Everybody surrounding MacLeod was looking forward to the halftime moment when his name and image would be unveiled in the rafters, amongst the other 12 members.
But as his former players greeted their coach, it became apparent that this moment was also special.
The talk wasn’t of his 707 career victories, or the 579 he had with the Suns. It wasn’t about eight consecutive playoff appearances from 1977 to 1985.
No, a smile never left his face because his players, some fellow Ring of Honor members, shared stories and congratulations. There was Paul Westphal, then Dick Van Arsdale, Walter Davis, Gar Heard and Alvan Adams, and all shared a story and a laugh with their former coach.
“That to me was what was so nice,” MacLeod said. “I loved seeing those guys, and they mean a lot to me.”
When it was time for the moment to finally arrive, John took his seat at center court with his wife, Carol, at his side – just as she had been during his career and through 38 years of marriage.
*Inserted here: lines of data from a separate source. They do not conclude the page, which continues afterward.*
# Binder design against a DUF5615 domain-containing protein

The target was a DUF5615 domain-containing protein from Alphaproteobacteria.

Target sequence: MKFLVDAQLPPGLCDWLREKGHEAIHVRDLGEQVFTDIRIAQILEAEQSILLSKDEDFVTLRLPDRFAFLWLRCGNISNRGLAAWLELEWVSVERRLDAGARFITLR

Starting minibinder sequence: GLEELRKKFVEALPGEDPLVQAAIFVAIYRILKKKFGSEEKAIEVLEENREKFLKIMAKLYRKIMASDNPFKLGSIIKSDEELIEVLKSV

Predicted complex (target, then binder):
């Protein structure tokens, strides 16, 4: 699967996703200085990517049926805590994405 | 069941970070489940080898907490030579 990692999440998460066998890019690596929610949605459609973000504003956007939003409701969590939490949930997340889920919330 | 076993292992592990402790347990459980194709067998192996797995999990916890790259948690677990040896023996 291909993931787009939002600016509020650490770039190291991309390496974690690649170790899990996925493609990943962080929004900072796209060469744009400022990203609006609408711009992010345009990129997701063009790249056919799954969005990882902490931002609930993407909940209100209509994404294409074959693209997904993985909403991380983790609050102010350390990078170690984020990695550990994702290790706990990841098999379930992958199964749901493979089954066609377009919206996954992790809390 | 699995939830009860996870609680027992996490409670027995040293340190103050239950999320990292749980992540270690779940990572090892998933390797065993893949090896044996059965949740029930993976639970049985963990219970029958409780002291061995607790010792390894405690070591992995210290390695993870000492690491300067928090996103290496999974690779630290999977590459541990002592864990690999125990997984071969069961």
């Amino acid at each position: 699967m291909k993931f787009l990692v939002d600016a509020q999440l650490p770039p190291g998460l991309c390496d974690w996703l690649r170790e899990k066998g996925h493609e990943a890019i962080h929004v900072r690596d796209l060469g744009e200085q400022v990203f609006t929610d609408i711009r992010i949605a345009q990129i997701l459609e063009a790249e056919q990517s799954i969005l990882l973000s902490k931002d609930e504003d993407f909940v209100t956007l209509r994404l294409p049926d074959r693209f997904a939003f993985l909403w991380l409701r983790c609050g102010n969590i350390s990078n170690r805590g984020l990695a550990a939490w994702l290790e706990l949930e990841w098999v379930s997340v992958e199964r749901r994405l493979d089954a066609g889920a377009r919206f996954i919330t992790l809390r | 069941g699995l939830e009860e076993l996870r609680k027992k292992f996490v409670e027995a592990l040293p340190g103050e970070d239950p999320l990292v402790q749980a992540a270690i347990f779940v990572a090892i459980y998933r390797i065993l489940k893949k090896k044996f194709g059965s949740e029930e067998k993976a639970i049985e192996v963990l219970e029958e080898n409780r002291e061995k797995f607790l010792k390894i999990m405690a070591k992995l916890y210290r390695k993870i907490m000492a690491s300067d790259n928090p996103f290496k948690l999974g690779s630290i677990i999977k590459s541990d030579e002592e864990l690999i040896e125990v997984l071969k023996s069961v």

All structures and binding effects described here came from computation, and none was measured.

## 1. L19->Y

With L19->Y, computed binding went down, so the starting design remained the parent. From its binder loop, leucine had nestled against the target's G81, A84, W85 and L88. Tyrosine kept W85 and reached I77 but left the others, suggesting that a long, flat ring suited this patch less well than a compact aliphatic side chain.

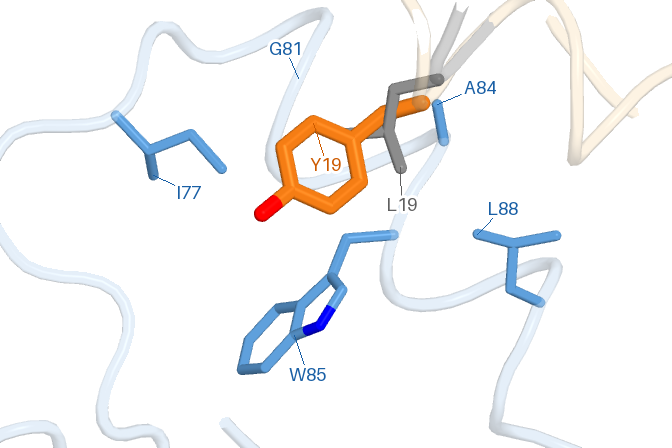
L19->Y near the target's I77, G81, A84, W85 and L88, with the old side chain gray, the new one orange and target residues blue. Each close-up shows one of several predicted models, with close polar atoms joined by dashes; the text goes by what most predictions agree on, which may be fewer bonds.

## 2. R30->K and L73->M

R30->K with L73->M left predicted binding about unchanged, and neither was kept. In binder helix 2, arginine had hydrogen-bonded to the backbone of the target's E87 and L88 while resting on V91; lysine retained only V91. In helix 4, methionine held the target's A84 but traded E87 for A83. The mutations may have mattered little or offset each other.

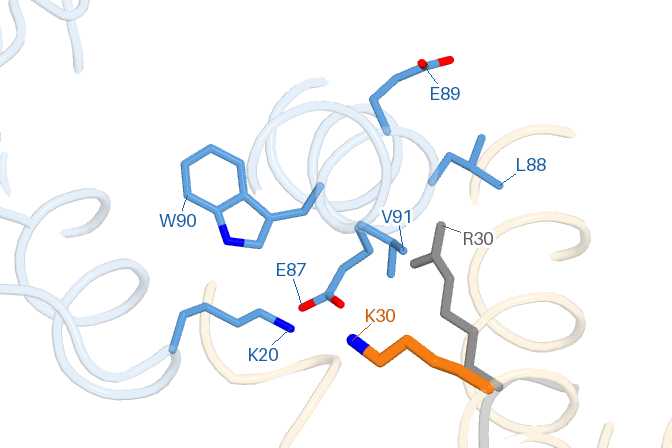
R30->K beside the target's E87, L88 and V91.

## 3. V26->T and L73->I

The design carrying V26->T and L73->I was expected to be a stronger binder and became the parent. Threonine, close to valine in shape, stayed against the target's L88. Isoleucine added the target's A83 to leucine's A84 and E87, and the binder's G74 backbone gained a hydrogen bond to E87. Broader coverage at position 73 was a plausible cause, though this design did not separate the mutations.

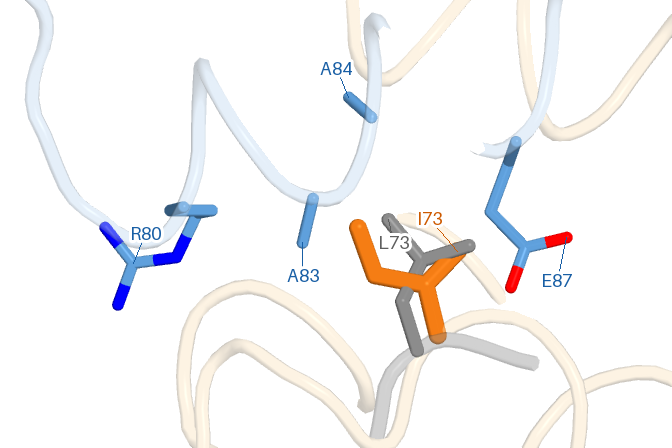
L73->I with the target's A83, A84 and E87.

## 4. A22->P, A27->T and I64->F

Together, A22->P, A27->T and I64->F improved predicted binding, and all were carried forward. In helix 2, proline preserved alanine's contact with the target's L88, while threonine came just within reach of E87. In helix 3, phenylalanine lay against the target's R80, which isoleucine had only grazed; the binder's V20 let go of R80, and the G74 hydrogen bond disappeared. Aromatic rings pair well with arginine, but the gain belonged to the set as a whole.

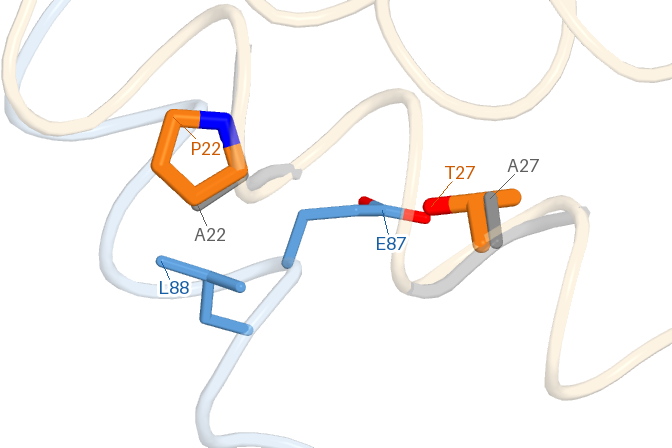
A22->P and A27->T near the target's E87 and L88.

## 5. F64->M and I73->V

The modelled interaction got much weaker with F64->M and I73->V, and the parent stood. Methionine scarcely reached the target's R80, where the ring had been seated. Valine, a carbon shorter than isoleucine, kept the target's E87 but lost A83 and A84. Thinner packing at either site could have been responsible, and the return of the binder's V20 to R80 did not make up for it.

MacLeod’s son, Matt, and his daughter, Kathleen, were on the court, as well.
The lights dimmed, and the first highlight shown was of Heard draining “The Shot Heard ‘Round the World” in Game 5 of the 1976 NBA Finals against the Boston Celtics to force triple overtime.
The Suns lost that game and the series to the Celtics, but “The Shot” was the signature moment of those Suns teams that first found success in the 1970s and early ‘80s.
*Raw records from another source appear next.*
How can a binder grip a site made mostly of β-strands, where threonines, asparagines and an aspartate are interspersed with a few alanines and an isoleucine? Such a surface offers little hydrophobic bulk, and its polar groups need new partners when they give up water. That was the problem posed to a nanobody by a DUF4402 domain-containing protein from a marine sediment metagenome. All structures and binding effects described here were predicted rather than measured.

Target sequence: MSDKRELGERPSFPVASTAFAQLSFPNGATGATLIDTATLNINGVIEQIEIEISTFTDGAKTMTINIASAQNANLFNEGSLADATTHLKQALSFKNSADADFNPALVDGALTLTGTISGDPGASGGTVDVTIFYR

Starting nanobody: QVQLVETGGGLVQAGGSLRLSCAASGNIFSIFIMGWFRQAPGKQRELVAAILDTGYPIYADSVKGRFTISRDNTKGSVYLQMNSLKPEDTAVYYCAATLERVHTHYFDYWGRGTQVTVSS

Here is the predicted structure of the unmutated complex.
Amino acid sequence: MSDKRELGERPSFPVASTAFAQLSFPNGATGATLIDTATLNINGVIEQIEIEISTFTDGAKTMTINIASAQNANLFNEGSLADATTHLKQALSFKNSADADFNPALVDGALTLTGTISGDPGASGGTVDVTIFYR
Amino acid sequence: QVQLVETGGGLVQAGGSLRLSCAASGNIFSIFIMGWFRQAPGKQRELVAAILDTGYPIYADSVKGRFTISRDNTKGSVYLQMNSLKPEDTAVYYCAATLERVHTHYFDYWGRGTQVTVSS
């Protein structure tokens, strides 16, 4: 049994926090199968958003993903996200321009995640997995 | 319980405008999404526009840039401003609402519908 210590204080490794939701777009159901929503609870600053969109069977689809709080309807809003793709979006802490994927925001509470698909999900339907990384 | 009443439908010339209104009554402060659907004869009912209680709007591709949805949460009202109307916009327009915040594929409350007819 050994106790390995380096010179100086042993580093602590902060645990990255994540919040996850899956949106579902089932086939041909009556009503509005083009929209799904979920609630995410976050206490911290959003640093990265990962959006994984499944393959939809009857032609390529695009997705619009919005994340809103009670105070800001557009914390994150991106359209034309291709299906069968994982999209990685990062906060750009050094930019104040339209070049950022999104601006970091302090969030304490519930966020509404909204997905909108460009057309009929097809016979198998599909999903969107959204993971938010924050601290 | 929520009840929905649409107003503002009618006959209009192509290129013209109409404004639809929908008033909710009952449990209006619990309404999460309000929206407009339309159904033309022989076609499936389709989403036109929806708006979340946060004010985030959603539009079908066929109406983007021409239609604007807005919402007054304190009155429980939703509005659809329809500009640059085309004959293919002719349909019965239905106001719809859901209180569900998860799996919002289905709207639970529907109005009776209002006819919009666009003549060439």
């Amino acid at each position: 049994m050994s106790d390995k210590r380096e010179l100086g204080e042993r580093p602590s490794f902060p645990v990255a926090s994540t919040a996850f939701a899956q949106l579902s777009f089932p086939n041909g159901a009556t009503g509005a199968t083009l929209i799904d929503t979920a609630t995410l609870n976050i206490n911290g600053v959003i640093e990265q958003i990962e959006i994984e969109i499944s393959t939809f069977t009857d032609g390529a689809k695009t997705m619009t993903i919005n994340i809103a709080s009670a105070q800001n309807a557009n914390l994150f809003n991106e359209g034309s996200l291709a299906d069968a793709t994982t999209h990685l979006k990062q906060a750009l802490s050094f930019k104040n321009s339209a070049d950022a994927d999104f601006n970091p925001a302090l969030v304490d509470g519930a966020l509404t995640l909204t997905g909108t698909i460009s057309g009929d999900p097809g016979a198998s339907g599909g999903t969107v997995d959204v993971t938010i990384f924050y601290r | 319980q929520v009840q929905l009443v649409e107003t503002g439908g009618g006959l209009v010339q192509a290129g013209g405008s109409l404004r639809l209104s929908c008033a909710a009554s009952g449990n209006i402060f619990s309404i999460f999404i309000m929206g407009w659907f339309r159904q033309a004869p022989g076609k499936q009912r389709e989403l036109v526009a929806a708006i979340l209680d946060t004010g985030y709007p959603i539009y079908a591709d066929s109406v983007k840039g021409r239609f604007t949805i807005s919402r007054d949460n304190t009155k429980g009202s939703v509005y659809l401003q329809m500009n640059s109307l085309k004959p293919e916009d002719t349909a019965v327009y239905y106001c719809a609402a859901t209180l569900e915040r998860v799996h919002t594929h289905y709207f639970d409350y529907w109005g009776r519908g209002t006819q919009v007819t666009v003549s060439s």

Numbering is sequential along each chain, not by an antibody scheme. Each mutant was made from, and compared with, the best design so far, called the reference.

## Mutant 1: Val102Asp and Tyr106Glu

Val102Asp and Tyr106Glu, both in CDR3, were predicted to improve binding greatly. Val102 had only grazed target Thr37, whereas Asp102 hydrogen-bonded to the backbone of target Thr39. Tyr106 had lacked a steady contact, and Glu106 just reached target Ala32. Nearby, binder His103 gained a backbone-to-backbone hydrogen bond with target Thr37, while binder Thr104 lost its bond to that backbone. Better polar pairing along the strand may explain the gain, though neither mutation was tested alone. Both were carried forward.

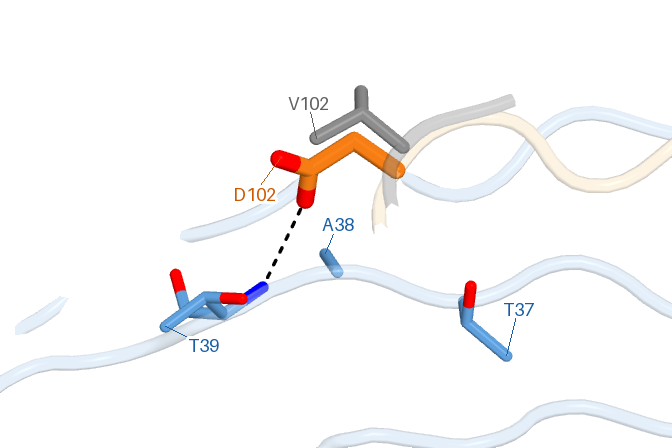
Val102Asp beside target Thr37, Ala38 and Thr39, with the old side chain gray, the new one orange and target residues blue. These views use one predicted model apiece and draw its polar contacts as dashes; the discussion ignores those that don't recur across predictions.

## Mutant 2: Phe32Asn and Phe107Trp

Longtime announcer Al McCoy hosted the halftime ceremony and shared his memories of MacLeod’s career with the Suns. Westphal and Adams then spoke before the Ring of Honor members were introduced.
The spotlight then shined on the rafters where the space now dedicated to the team’s winningest coach was unveiled.
But for all the excitement through the course of MacLeod’s evening, his family firmly believed that it was the recognition of what their husband and father meant to the Suns organization and the community of Phoenix that mattered most.
“It’s great to move forward from tonight knowing that this provided more of a legacy for him,” Matt MacLeod said. “This will be something for his grandchildren to always know that their grandfather, or great-grandfather, was a success as a person and in his profession.”
A lifetime of memories had been built around the game of basketball for the MacLeod family, and a lot of those memories came from their time in Phoenix.
Matt also played for John at Notre Dame for a couple of seasons. John’s daughter, Kathleen, recently coached girls junior varsity and freshman basketball at Xavier College Preparatory.
“I retired because I have my children now,” Kathleen said. “But when I was coaching it was always the greatest treat for me that at halftime of the games I coached, when the girls would run into the locker room, I would run up to the stands to get all the adjustments from my dad. Then I would go back in, make the adjustments and, in the second half, miraculously, the team would be better.”
Even one more coaching request from the Suns came in.
When Managing Partner Robert Sarver spoke about MacLeod to the close-knit group that had gathered for the pregame ceremony, he couldn’t help but ask the former tactician for a little help before Wednesday night’s game with the Oklahoma City Thunder.
“We have a really big game tonight, too, so we may need to use you in the locker room,” Sarver said. “We might need you to draw up one of those plays you ran so often.”